▶ [THE PROBLEM] If a line in the material below has the string "structures", copy it out.

═══

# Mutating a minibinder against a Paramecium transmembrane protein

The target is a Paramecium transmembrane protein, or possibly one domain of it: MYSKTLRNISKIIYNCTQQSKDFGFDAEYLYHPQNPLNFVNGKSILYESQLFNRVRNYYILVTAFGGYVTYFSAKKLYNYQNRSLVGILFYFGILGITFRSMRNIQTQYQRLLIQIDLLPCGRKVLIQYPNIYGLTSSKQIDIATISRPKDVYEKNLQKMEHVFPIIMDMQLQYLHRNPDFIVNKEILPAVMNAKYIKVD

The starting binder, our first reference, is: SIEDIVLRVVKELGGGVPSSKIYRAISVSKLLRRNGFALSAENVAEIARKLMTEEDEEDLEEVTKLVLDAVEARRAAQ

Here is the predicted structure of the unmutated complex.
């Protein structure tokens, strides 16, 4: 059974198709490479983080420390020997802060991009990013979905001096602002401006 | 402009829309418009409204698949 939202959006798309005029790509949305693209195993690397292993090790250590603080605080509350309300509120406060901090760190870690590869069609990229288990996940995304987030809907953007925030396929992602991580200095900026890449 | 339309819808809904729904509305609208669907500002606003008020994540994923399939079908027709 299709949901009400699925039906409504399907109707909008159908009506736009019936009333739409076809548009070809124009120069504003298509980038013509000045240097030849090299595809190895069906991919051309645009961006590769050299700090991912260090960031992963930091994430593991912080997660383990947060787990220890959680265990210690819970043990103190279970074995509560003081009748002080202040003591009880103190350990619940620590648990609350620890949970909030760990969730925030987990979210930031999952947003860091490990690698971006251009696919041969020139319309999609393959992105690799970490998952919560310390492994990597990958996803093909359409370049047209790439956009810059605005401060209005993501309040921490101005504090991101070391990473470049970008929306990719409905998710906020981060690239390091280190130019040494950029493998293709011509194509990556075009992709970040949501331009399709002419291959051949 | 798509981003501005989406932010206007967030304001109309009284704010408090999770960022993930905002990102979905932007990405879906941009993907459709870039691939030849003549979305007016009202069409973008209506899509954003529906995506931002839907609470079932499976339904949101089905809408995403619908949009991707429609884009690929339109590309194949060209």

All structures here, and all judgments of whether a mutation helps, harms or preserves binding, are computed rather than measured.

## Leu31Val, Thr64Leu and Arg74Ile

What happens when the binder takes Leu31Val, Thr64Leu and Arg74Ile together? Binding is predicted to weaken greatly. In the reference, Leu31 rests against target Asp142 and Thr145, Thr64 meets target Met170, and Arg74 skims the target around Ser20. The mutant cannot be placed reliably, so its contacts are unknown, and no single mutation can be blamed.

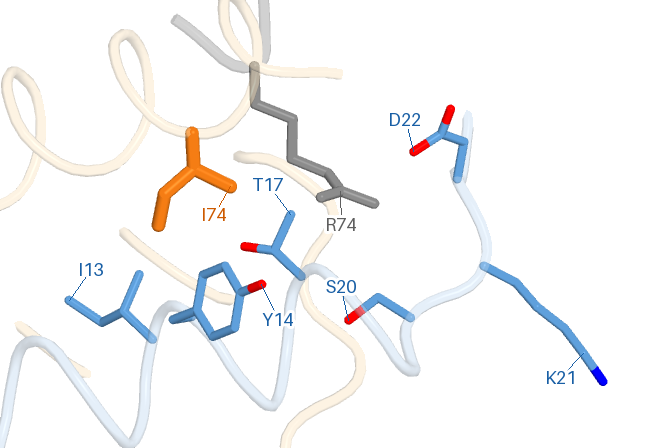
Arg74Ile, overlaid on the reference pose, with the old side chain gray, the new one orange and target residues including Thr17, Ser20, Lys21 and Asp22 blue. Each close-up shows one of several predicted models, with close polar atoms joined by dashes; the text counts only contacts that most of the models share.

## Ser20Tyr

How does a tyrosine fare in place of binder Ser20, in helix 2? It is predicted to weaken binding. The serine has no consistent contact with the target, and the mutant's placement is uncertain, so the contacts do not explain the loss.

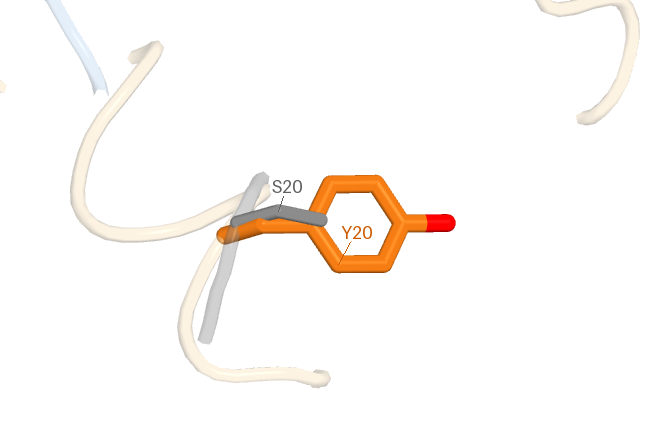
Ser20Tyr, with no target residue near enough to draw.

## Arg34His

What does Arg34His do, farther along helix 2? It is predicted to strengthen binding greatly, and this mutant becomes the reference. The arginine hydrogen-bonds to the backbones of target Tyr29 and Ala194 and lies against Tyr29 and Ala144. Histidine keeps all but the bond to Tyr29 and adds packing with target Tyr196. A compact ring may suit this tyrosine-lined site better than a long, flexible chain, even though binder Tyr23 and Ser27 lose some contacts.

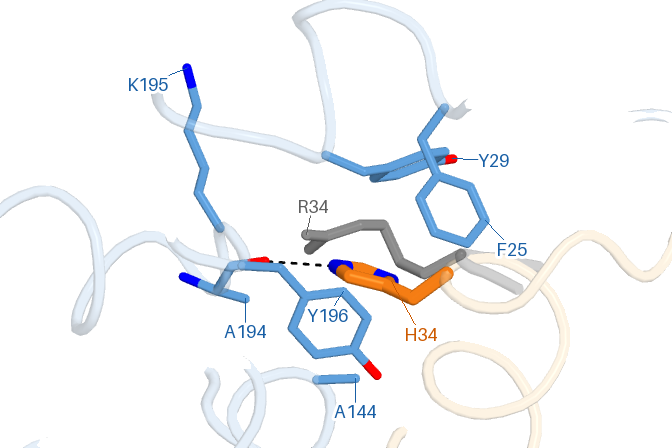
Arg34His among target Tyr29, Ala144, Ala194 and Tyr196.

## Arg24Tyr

═══

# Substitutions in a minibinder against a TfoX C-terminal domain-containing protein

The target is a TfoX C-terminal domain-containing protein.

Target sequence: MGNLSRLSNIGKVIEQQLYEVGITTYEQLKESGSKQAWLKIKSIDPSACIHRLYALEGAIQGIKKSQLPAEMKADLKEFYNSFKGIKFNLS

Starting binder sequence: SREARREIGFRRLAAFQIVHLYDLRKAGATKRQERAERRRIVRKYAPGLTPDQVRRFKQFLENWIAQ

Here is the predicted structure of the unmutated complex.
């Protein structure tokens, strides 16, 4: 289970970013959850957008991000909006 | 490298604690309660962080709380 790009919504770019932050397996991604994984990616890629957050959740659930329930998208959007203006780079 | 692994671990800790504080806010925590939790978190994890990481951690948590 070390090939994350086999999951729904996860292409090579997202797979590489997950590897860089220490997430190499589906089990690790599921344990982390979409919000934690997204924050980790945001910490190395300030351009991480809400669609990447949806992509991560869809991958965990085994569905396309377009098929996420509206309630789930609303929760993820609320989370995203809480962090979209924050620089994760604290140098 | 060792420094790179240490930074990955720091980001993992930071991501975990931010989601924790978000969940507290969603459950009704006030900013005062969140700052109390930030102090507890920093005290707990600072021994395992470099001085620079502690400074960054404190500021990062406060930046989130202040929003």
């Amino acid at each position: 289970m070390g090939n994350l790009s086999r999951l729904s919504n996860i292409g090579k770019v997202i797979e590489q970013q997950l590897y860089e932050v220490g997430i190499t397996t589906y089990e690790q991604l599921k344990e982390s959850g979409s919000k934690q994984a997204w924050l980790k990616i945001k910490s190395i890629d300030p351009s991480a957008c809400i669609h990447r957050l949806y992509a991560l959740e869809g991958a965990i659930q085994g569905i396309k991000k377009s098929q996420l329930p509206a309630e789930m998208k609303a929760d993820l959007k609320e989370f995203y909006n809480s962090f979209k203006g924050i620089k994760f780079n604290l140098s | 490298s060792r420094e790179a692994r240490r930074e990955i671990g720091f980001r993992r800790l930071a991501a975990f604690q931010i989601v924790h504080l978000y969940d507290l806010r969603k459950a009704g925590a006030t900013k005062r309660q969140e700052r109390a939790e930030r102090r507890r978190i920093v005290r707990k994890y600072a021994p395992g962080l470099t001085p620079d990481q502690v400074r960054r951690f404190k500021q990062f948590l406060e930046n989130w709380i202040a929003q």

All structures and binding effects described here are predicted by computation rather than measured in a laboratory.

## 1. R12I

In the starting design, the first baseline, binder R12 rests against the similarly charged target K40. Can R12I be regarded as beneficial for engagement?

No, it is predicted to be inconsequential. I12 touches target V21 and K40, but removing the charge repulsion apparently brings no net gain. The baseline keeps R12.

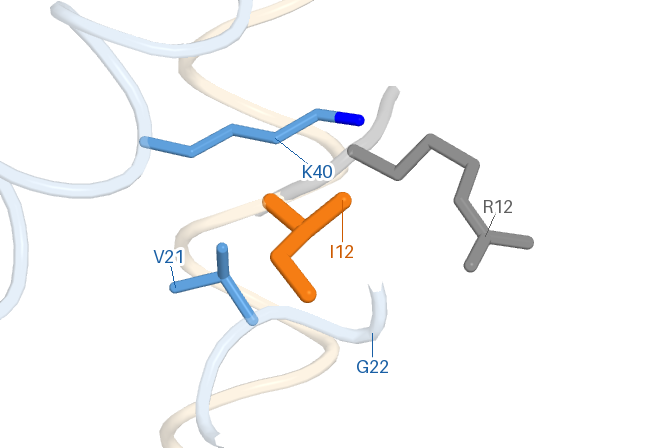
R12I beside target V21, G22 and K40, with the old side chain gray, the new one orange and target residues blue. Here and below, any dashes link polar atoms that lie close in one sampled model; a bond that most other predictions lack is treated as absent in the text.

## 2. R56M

═══

▶ [ANSWER TO THE EXERCISE]
All structures here, and all judgments of whether a mutation helps, harms or preserves binding, are computed rather than measured.
All structures and binding effects described here are predicted by computation rather than measured in a laboratory.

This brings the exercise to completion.